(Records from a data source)
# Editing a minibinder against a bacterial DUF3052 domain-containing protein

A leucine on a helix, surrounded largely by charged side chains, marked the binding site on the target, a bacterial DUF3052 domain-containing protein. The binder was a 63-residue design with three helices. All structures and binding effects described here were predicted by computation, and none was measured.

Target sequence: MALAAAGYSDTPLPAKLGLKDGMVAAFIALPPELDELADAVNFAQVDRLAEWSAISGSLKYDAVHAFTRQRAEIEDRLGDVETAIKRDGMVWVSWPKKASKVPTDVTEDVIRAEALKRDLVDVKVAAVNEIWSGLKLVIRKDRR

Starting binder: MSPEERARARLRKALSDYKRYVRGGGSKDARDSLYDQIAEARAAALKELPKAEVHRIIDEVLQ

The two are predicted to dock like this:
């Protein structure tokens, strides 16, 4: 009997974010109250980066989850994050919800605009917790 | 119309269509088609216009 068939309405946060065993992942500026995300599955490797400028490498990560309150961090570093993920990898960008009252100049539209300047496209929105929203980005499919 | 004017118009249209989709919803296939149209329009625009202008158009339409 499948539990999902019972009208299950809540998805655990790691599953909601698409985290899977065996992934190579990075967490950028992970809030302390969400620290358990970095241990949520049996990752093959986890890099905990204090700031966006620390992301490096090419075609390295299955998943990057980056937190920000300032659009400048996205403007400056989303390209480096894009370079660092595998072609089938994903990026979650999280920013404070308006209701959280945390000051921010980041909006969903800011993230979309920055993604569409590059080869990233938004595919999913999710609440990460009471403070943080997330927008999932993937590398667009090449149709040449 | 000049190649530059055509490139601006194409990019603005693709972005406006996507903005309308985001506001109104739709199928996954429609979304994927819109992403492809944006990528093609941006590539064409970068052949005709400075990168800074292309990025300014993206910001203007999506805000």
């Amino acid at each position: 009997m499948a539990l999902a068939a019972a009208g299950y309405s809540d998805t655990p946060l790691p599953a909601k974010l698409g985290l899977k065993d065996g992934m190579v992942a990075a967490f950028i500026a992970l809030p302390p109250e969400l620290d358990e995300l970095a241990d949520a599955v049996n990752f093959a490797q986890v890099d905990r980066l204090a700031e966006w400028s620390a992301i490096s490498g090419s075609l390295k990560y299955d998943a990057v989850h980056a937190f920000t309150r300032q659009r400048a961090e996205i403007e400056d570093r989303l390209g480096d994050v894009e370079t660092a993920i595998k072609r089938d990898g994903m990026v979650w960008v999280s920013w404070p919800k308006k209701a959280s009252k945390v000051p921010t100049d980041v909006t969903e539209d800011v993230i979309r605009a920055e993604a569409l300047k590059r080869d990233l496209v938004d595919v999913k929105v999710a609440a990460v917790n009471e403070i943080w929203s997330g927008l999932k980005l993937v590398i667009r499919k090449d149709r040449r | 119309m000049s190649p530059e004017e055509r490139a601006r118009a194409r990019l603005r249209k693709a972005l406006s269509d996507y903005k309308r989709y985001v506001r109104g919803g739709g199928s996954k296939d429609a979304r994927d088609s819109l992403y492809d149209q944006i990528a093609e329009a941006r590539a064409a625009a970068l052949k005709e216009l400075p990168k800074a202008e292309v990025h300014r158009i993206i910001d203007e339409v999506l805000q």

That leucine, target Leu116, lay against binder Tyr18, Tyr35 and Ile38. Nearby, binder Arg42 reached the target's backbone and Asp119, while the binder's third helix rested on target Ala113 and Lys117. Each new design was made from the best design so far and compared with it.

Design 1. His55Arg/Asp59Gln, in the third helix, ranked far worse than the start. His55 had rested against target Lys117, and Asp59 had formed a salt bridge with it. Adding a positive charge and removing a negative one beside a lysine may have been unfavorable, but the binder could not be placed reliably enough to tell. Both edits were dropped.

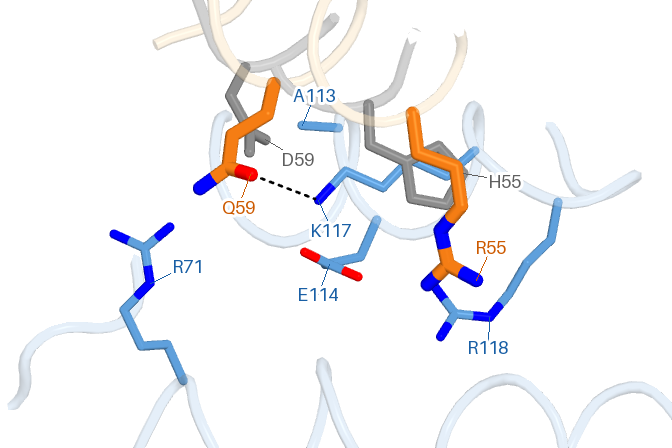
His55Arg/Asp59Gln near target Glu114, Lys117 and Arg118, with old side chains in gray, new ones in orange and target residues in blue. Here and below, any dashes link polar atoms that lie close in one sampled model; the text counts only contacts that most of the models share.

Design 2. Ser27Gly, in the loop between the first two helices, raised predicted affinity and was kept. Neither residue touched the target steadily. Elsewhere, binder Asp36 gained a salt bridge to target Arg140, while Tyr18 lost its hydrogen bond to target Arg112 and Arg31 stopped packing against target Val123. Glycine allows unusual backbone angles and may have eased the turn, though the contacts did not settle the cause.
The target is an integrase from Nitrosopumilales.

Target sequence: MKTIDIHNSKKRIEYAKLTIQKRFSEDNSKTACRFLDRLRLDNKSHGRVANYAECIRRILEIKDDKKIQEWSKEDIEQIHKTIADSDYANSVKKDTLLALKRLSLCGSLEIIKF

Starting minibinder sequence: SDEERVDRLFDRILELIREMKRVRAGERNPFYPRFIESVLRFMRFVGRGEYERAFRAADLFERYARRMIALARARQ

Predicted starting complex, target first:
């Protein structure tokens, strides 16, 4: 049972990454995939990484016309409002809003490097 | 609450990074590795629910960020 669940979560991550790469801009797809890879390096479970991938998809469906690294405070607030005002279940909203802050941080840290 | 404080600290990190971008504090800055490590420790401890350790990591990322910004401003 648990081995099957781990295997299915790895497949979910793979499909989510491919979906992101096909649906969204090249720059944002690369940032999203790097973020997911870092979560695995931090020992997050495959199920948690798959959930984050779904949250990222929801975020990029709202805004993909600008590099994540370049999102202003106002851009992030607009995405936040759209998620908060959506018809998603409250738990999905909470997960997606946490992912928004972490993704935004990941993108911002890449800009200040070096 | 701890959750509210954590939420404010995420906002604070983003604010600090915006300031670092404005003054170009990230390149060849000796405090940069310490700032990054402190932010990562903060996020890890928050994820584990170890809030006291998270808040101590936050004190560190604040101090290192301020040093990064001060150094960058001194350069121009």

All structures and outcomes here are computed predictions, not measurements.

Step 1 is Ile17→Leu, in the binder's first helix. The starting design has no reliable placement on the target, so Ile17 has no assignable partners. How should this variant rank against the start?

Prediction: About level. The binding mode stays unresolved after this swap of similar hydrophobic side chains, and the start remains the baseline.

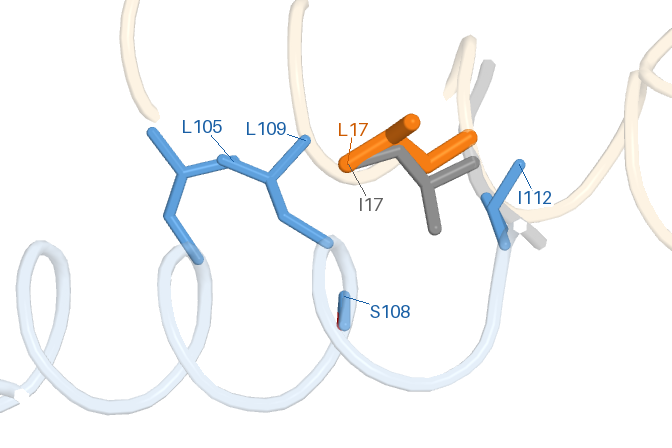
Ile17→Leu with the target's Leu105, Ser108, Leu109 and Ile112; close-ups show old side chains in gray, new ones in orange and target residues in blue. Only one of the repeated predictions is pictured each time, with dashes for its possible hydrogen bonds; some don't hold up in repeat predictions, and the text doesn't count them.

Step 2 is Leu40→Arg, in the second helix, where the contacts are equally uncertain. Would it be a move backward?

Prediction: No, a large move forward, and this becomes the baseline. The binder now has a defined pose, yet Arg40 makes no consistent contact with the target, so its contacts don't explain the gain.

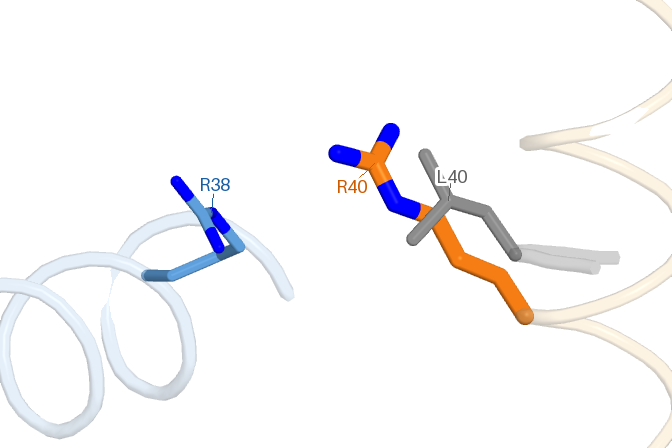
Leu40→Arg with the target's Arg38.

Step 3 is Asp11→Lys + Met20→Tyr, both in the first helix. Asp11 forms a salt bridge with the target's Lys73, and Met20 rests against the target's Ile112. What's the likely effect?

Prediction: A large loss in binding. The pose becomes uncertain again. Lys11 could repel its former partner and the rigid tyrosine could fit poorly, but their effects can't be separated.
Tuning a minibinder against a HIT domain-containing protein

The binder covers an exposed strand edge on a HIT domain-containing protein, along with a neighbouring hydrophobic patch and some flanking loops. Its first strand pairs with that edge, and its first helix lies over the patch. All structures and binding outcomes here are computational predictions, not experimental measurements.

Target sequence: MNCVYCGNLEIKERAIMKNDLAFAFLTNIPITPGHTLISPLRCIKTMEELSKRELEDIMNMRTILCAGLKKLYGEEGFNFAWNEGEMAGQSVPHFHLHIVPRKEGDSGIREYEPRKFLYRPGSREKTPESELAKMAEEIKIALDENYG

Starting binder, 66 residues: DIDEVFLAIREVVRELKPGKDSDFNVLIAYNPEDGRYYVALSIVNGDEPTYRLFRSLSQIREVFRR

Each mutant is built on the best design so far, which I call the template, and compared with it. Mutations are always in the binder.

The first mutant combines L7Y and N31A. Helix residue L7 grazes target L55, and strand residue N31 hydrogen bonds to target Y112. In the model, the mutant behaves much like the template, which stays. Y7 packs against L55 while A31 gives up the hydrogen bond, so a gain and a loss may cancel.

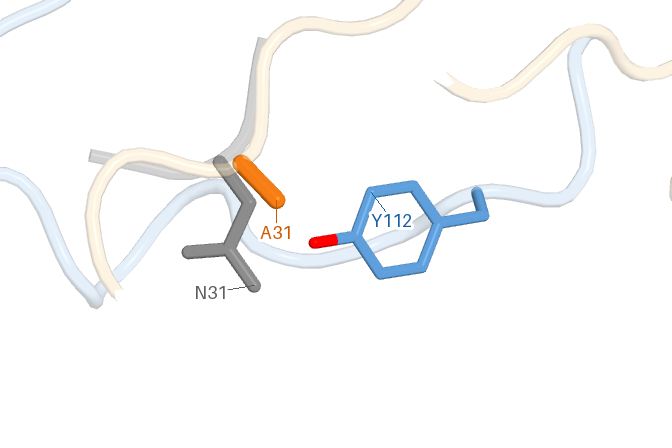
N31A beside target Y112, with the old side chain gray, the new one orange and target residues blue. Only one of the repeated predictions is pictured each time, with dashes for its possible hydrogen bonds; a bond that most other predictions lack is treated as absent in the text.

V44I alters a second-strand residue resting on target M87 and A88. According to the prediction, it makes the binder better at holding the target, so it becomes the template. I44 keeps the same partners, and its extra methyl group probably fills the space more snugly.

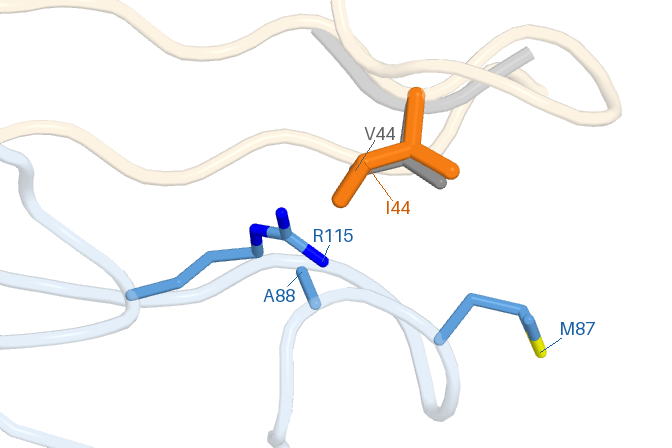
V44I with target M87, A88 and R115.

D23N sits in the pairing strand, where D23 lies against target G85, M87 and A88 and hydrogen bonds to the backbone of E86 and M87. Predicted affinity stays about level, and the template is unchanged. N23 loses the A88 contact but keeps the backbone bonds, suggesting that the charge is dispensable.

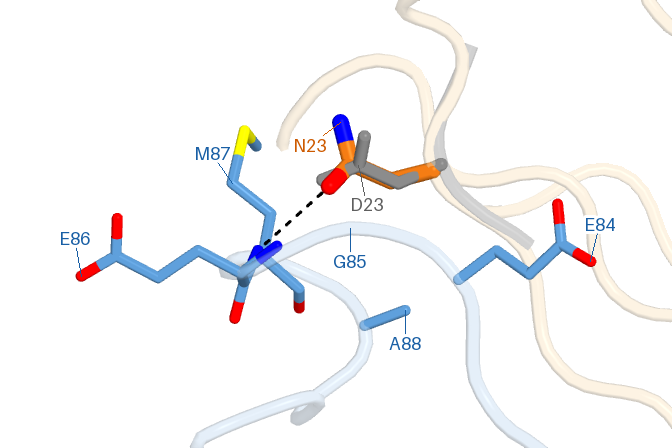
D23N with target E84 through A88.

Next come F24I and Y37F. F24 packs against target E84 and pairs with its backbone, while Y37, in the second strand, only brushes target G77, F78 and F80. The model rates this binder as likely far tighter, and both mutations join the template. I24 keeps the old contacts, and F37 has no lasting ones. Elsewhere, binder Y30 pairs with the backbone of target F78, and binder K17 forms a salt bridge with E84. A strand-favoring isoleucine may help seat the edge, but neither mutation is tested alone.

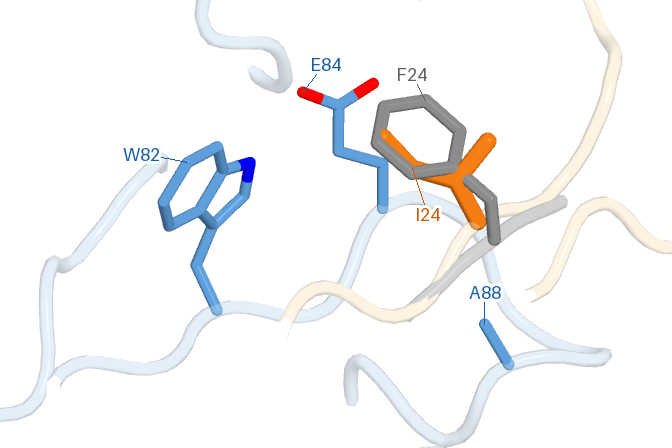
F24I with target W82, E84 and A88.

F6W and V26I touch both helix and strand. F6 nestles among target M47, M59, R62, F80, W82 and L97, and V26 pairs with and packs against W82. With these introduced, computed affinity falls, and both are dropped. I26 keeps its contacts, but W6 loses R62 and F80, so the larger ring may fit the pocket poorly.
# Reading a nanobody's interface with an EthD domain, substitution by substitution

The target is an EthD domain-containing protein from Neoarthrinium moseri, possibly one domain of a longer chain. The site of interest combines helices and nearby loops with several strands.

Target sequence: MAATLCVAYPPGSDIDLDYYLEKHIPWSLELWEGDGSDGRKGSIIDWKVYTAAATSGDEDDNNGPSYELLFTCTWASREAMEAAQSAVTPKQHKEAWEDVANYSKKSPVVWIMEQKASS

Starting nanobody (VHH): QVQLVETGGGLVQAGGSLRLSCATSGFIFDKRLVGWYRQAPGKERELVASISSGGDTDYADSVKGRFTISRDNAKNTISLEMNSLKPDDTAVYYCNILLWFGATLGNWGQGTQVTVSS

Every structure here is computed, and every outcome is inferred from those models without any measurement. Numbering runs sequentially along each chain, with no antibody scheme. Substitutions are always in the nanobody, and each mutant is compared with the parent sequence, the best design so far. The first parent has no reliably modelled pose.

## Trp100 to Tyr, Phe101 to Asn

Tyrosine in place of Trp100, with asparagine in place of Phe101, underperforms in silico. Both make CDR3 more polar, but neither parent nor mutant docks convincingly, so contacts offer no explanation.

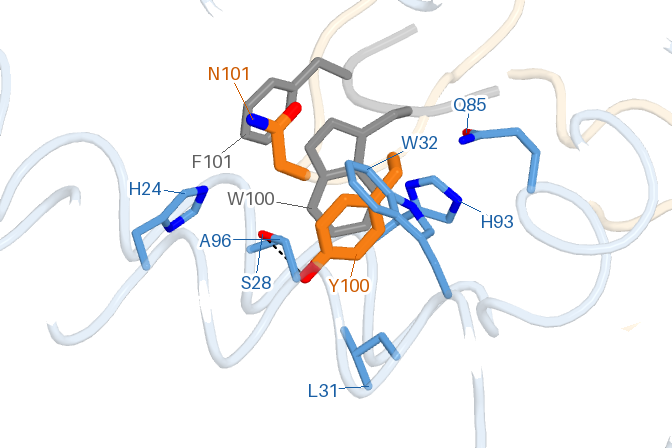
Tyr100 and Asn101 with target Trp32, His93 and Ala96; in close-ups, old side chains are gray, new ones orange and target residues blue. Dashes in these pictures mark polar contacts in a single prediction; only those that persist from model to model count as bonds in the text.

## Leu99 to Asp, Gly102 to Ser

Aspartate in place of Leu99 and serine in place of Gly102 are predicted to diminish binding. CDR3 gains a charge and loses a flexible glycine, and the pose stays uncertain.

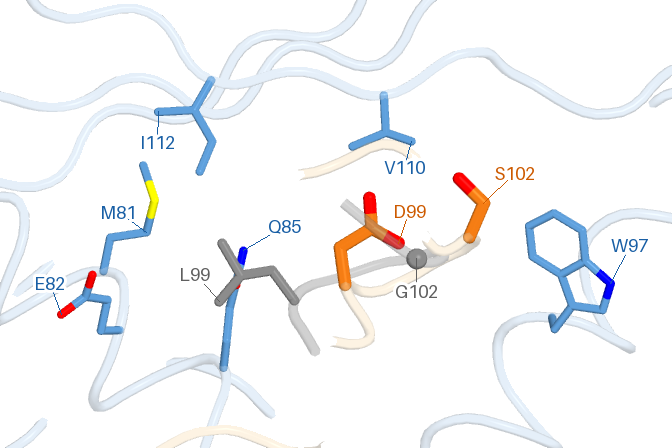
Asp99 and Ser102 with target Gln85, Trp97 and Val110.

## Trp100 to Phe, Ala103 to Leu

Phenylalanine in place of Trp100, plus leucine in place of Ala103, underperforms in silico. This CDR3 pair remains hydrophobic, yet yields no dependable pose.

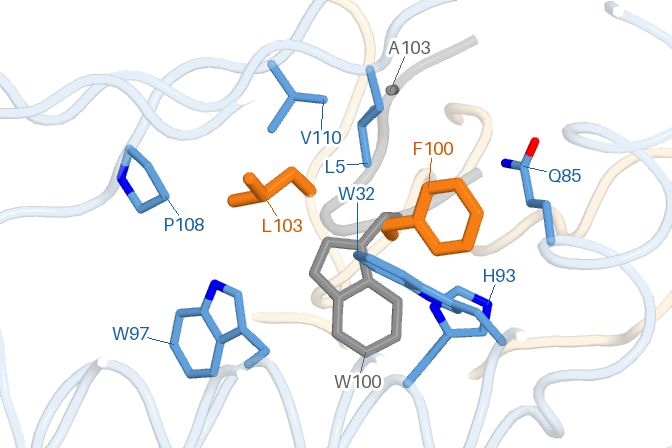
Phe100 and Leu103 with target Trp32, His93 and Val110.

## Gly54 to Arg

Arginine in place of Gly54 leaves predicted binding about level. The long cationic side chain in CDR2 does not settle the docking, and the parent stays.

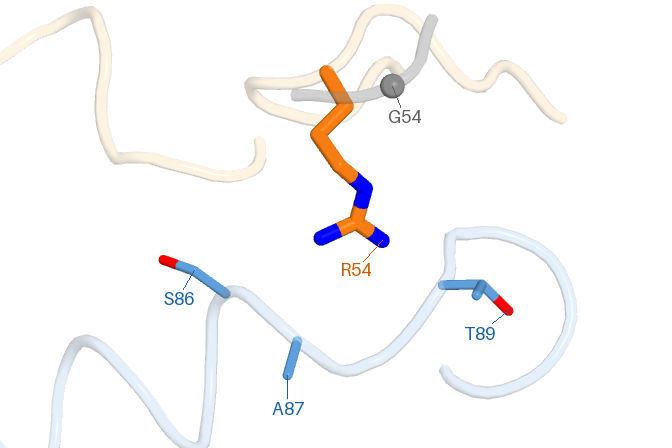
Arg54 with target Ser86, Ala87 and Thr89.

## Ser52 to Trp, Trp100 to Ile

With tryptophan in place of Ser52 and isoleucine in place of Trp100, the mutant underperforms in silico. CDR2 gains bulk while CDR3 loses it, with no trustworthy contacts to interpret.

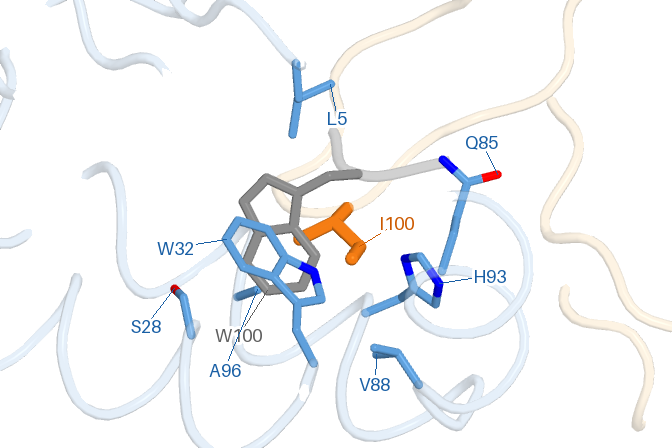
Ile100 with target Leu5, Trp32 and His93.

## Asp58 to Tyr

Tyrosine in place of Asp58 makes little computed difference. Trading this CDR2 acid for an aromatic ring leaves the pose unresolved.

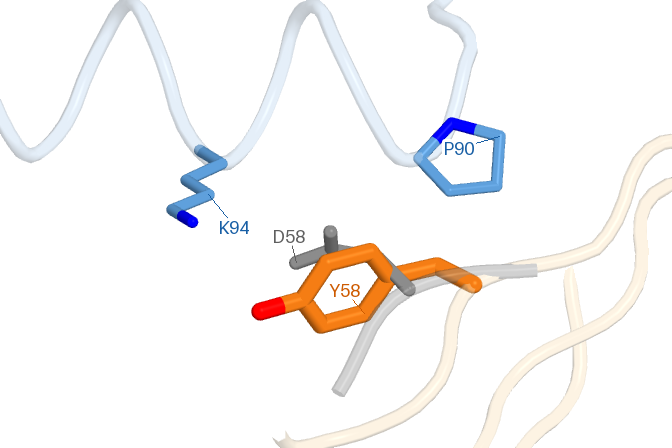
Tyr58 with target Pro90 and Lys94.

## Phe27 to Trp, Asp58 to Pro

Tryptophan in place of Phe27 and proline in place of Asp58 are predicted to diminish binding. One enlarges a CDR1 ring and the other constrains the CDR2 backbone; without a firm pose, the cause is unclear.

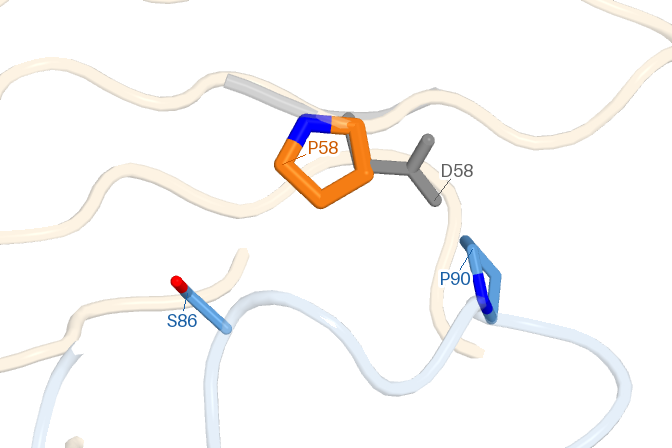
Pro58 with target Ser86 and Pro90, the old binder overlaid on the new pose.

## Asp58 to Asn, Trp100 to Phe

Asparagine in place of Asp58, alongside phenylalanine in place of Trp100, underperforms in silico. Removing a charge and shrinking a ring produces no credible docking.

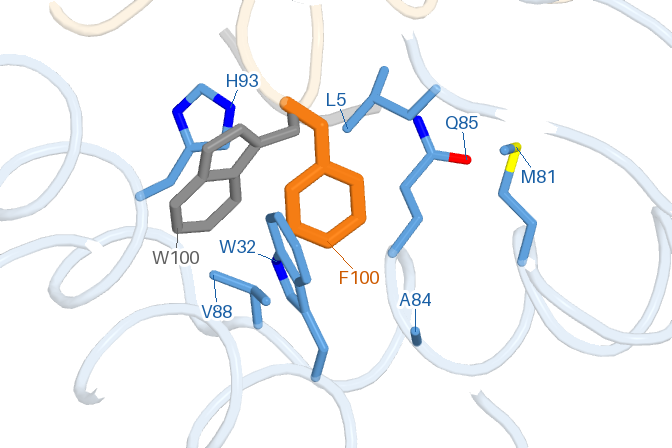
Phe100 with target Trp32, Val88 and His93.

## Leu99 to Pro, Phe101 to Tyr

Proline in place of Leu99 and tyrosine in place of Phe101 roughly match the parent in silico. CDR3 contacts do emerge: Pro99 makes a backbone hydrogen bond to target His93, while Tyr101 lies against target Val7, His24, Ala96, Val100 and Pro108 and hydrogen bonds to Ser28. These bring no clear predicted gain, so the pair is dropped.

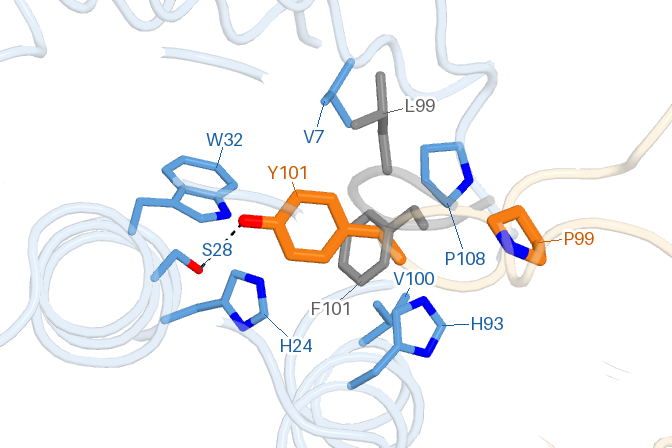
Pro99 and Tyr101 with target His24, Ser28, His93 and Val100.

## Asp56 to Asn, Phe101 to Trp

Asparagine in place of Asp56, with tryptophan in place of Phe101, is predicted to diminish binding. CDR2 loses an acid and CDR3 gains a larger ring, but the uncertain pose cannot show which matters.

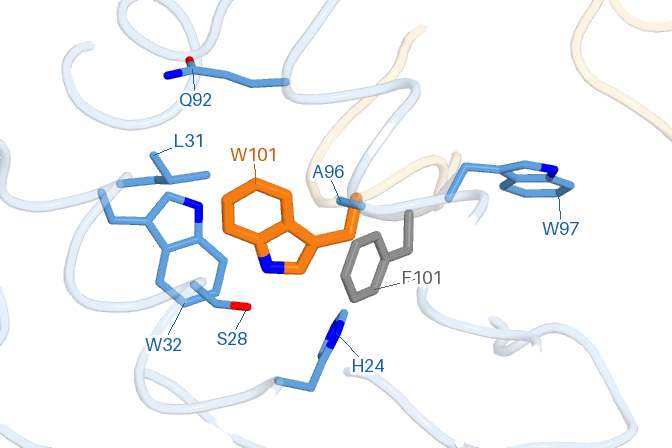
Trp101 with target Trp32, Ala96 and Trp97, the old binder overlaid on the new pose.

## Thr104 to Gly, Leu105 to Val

[ABOUT THIS EXERCISE] In the entries above, find the line containing "Proline in place of Leu99" and the line containing "Asparagine in place of Asp56, with"; give again exactly those two lines and every line between them, minus the pictures.

[PROBLEM SOLUTION]
Proline in place of Leu99 and tyrosine in place of Phe101 roughly match the parent in silico. CDR3 contacts do emerge: Pro99 makes a backbone hydrogen bond to target His93, while Tyr101 lies against target Val7, His24, Ala96, Val100 and Pro108 and hydrogen bonds to Ser28. These bring no clear predicted gain, so the pair is dropped.

Pro99 and Tyr101 with target His24, Ser28, His93 and Val100.

## Asp56 to Asn, Phe101 to Trp

Asparagine in place of Asp56, with tryptophan in place of Phe101, is predicted to diminish binding. CDR2 loses an acid and CDR3 gains a larger ring, but the uncertain pose cannot show which matters.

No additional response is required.